South Korea’s President Yoon Suk-yeol, known for his hardline stand over North Korea, in his Liberation Day speech last month, unveiled a renewed reunification plan for the Korean peninsula. While the goal of reunification is part of the South Korean constitution, Yoon plan differs radically from what has been pursued by the previous administrations in Seoul.
Earlier governments projected reunification on the basis of trust, reconciliation and cooperation. It aims for a unified Korea on the South Korean model of liberal democracy.
President Yoon’s new plan could have been in reaction to Kim Jong-un’s abandonment of “Korea’s unification” early this year, as a goal and declaring South as an “enemy state”. Announcing plans for constitutional changes declaring South Korea its “invariable principal enemy” and other such statements means changing the dynamics of inter-Korea relations.
But then, declaring abandonment of unification goal was itself triggered by Yoon when Kim accused him of obsession with ‘unification by absorption.’ Kim had also accused Yoon of “dreaming of the collapse of our government.”
A propaganda ploy
Yoon’s three tier plan explicitly speaks of ‘spreading external information in North Korea, increasing rights monitoring, basing unification on democracy and creating a “unified ROK.” Understandably, North Korea believes it is a threat to its survival.

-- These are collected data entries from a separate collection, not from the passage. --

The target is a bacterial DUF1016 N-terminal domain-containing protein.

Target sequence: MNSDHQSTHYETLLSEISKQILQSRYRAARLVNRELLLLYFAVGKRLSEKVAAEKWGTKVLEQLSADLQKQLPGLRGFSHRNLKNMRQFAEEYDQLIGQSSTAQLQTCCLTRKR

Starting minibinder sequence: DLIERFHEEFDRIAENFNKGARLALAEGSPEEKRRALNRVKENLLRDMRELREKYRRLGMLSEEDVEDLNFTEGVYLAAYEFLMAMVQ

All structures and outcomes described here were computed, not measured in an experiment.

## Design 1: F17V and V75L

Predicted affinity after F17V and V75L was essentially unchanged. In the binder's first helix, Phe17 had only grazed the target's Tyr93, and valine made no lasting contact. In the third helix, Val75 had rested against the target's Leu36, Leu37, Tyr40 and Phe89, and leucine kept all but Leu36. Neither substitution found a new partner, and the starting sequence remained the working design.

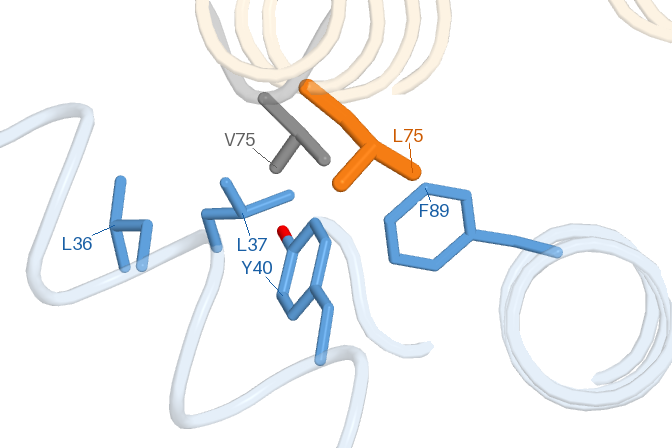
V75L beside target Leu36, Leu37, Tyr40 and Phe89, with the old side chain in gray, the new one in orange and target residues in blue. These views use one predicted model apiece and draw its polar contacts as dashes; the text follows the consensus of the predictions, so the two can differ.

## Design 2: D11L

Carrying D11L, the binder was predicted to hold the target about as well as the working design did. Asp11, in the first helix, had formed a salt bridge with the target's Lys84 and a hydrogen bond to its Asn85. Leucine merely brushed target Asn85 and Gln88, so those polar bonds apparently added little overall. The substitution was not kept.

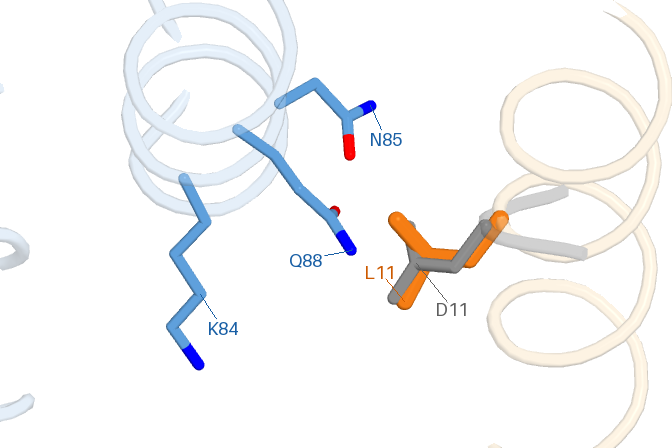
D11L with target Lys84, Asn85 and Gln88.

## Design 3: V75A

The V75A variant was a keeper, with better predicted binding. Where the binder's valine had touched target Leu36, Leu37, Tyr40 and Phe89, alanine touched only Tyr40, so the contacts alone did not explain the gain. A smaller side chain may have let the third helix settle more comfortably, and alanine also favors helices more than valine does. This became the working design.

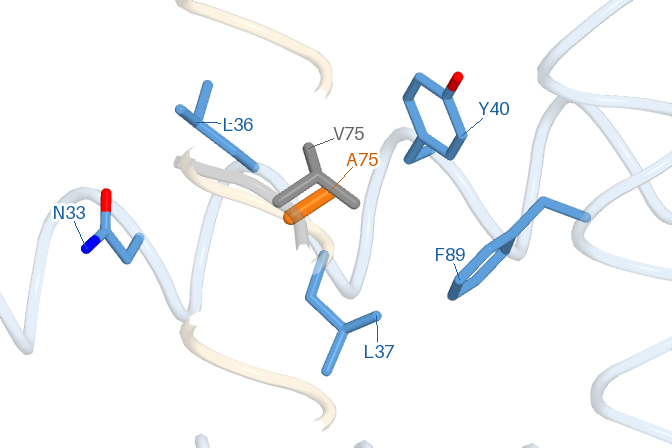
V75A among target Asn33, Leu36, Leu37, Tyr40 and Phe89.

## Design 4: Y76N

So, it is a non-starter. At best — a propaganda ploy.
Wary of American military presence in South Korea, the North has consistently maintained that it will only engage in diplomacy if the United States and South Korea change their “hostile” policies. Yoon’s new unification formula is likely to be perceived as exactly that: hostile.

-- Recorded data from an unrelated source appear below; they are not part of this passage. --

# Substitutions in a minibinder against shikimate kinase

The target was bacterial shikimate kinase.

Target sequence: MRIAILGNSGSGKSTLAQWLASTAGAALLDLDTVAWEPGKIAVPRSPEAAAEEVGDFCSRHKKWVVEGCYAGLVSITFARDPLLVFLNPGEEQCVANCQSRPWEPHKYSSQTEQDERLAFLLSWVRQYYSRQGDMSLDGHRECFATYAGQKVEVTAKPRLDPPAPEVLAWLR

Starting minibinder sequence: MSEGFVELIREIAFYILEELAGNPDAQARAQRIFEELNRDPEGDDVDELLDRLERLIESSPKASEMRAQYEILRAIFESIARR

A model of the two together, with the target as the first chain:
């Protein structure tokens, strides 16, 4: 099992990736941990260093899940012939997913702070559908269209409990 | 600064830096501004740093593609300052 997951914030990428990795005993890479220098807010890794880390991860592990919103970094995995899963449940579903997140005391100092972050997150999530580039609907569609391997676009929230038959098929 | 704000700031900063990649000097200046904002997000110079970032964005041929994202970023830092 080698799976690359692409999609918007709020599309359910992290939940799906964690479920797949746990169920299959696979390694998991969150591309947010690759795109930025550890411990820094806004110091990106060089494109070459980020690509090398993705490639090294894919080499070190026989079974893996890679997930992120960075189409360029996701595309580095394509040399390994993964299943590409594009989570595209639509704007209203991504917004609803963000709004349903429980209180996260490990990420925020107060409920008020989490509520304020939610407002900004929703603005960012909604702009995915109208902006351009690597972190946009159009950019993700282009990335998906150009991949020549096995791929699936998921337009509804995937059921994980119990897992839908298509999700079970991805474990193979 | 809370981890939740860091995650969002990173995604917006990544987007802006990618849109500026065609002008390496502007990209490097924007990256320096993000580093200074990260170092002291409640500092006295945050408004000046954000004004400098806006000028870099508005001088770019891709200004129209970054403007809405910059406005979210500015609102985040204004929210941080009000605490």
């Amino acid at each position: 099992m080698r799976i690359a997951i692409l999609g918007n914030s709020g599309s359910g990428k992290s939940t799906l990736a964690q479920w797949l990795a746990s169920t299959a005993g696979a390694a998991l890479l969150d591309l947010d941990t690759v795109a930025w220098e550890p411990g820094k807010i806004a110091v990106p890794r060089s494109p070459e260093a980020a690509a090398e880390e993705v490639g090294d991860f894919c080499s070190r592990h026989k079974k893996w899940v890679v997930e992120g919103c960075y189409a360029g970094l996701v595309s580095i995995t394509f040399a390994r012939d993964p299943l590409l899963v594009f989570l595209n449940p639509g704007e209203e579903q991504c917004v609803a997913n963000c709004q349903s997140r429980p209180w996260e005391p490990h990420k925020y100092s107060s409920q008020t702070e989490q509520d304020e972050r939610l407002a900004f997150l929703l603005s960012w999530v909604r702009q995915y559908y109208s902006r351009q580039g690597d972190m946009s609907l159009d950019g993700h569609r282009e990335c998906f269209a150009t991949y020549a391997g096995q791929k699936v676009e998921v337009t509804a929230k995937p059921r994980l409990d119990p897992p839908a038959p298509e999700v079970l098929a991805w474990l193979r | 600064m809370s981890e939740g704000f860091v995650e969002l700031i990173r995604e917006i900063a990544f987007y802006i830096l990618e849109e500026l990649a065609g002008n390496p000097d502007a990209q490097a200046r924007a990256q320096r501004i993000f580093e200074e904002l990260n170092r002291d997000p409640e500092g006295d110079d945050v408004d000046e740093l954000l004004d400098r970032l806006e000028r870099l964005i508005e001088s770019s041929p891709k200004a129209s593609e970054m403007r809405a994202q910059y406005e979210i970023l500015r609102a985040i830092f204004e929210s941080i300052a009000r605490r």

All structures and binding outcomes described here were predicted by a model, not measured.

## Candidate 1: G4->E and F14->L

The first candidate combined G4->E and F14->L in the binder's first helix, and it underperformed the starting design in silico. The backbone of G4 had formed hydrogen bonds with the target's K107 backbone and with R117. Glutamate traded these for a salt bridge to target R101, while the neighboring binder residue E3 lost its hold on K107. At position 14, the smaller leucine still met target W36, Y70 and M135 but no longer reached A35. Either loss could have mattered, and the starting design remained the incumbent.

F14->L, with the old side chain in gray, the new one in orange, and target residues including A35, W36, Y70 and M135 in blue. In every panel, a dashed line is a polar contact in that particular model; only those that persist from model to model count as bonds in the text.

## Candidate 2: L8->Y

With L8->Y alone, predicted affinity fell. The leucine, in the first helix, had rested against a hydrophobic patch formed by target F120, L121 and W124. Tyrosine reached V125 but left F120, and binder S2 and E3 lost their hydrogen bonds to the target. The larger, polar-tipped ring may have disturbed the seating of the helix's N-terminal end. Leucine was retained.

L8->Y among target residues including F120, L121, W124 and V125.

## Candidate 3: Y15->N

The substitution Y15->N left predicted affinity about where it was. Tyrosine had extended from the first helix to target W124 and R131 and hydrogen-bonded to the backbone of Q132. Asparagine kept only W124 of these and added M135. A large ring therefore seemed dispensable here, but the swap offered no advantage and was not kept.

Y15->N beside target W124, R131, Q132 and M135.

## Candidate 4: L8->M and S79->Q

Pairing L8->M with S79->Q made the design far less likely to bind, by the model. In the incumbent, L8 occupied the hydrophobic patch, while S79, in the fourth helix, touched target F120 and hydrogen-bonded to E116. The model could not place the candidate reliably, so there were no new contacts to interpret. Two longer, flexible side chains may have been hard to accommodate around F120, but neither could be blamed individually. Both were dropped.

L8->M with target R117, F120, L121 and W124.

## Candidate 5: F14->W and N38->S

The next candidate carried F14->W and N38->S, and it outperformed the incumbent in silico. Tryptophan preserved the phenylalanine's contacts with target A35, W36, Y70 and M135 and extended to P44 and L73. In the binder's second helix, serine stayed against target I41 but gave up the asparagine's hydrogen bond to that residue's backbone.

The Korean Peninsula got divided when the Japanese surrendered above the 38th Parallel to the Soviet forces and below to the American. The country was meant to be united in due course. But the Cold War and the Korean War 1951-1953 finished all hope of early unification. Technically, with only an armistice in place, a state of war remains on the Korean Peninsula.

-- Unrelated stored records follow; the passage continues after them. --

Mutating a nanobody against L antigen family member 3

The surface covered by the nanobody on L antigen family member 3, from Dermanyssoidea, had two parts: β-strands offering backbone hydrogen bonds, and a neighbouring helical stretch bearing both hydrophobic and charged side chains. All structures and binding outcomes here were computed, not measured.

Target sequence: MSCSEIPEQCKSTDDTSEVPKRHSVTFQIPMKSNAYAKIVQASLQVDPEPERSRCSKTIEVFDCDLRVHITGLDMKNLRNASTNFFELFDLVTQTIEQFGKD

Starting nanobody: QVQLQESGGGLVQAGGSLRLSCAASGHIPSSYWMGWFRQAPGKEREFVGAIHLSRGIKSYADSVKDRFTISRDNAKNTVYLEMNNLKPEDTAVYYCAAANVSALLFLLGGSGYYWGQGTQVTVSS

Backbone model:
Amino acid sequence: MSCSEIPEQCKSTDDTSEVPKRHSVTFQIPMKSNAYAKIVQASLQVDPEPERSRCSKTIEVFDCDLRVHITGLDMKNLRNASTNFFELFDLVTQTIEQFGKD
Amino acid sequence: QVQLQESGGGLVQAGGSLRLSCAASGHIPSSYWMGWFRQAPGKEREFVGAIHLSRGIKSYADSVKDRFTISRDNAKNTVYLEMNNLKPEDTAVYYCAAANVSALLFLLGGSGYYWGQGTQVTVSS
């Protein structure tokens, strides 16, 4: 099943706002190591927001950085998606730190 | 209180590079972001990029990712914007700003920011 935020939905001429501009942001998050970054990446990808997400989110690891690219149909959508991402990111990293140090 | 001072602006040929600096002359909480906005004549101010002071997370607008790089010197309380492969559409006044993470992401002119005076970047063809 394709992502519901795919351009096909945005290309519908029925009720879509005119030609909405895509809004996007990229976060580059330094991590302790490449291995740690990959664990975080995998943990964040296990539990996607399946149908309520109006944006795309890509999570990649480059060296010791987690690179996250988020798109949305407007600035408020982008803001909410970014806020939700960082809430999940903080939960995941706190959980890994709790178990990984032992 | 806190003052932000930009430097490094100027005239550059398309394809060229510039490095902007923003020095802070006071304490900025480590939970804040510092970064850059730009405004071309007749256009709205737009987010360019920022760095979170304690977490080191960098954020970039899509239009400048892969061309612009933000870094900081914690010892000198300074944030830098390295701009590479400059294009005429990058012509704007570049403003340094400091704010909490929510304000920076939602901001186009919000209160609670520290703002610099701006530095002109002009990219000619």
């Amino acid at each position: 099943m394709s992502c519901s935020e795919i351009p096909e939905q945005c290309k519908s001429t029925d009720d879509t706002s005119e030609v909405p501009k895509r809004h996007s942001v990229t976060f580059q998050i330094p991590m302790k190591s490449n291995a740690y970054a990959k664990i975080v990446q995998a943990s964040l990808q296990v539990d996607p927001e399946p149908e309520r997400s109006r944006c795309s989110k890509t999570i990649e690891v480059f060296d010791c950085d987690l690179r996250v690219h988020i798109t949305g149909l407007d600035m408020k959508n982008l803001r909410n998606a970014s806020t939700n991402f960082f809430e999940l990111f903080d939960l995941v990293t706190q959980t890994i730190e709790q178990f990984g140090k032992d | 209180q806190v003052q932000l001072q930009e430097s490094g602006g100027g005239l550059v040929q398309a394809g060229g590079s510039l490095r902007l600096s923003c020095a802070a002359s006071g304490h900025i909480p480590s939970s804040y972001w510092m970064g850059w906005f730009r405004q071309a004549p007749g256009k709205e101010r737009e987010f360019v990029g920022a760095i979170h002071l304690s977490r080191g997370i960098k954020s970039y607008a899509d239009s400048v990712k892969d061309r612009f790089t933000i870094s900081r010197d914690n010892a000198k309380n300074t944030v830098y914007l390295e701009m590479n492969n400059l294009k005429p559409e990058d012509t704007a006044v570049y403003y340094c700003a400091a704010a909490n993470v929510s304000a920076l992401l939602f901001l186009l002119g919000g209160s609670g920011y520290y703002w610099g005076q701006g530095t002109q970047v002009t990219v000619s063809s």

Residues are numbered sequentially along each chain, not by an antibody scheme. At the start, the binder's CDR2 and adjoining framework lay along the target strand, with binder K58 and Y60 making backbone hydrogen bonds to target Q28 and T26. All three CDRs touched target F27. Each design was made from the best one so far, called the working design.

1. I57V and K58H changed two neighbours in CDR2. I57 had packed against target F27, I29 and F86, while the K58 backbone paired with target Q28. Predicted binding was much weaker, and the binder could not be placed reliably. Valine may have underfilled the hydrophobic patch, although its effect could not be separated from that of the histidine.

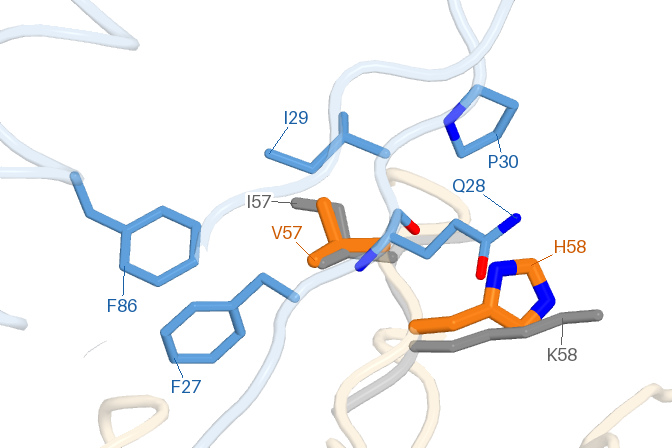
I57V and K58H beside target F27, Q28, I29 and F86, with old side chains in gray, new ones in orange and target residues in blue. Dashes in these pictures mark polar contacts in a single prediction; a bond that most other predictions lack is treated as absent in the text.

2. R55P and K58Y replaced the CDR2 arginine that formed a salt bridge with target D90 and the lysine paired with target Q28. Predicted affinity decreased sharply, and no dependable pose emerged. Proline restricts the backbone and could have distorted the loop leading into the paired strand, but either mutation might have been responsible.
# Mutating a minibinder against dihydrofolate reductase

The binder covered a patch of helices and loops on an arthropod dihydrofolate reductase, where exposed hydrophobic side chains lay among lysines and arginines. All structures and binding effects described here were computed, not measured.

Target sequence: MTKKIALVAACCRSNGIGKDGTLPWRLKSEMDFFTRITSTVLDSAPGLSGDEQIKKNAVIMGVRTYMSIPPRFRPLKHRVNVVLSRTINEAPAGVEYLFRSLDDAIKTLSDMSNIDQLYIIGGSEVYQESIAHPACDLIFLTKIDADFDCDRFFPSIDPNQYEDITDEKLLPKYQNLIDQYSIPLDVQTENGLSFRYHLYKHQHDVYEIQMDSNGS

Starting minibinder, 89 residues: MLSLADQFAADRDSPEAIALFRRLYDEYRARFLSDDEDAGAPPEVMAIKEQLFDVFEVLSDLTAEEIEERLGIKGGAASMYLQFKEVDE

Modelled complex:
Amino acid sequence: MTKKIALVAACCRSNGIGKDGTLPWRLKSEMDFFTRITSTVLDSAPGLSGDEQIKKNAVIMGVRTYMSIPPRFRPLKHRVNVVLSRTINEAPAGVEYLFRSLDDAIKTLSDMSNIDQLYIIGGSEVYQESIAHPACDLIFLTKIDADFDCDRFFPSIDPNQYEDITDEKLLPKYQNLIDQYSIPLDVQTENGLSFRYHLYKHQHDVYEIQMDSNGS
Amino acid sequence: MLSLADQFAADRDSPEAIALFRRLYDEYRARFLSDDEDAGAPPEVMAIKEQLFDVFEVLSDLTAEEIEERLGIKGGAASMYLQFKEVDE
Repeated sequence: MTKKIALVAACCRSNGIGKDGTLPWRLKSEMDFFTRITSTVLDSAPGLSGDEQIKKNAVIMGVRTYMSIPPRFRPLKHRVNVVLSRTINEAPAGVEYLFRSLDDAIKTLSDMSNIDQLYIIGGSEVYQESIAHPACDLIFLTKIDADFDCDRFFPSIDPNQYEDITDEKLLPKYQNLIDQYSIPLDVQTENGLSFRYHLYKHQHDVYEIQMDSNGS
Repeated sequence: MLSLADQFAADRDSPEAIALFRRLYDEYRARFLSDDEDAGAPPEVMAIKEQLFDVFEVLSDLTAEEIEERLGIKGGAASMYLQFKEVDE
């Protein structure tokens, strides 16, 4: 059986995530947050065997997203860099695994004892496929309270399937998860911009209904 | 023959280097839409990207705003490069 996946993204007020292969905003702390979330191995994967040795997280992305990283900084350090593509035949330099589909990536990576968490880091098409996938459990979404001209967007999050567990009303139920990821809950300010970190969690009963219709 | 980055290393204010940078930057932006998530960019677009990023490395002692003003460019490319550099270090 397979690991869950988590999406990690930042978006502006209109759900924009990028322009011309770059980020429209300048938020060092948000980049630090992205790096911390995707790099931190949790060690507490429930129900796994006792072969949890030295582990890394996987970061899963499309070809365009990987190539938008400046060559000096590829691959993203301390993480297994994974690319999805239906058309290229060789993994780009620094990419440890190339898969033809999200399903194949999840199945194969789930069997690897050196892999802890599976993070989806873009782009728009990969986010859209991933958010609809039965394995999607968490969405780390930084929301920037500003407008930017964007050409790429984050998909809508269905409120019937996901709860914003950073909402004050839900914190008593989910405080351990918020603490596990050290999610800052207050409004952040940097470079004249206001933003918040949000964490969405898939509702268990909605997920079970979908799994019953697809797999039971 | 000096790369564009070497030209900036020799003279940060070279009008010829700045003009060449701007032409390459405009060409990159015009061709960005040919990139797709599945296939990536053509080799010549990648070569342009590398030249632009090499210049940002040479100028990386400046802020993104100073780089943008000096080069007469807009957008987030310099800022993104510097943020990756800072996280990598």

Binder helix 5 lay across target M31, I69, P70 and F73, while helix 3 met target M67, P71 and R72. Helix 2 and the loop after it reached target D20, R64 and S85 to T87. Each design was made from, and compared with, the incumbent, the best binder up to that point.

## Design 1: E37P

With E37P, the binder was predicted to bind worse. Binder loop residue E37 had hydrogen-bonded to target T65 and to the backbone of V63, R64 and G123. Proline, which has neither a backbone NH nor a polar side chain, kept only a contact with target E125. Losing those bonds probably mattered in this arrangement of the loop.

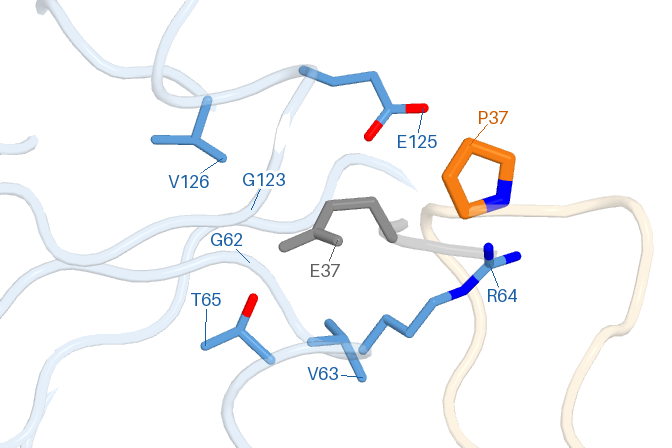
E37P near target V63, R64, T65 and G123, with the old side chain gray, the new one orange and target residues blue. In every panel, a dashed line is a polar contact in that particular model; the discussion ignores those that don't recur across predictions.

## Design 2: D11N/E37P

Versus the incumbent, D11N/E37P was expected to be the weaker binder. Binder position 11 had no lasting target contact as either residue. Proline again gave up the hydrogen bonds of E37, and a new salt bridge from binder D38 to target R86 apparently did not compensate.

I was serving in Seoul when the Berlin Wall came down in November 1989. No other people watched those events with more envy, excitement and hope. There was a palpable sense of uneasy hush over what might the North do or if millions of poorer cousins from the north start streaming south as the allegedly ‘deprived’ East Germany rolled over into West Germany.
Cost of reunification
Newly rich South Koreans were wary that they are yet not in a position to subsidise relatively poor North Koreans like to the West Germans were doing. South Korea at that point watched, guarded itself and balked. Korea was not prepared to take that kind of financial burden which Germany under Chancellor Helmut Kohl took.
Soviet Union was on the defensive and China was only watching from the sidelines. In fact, following the trajectory of North’s policies it is now harder to force a reunion between the two halves of Korea.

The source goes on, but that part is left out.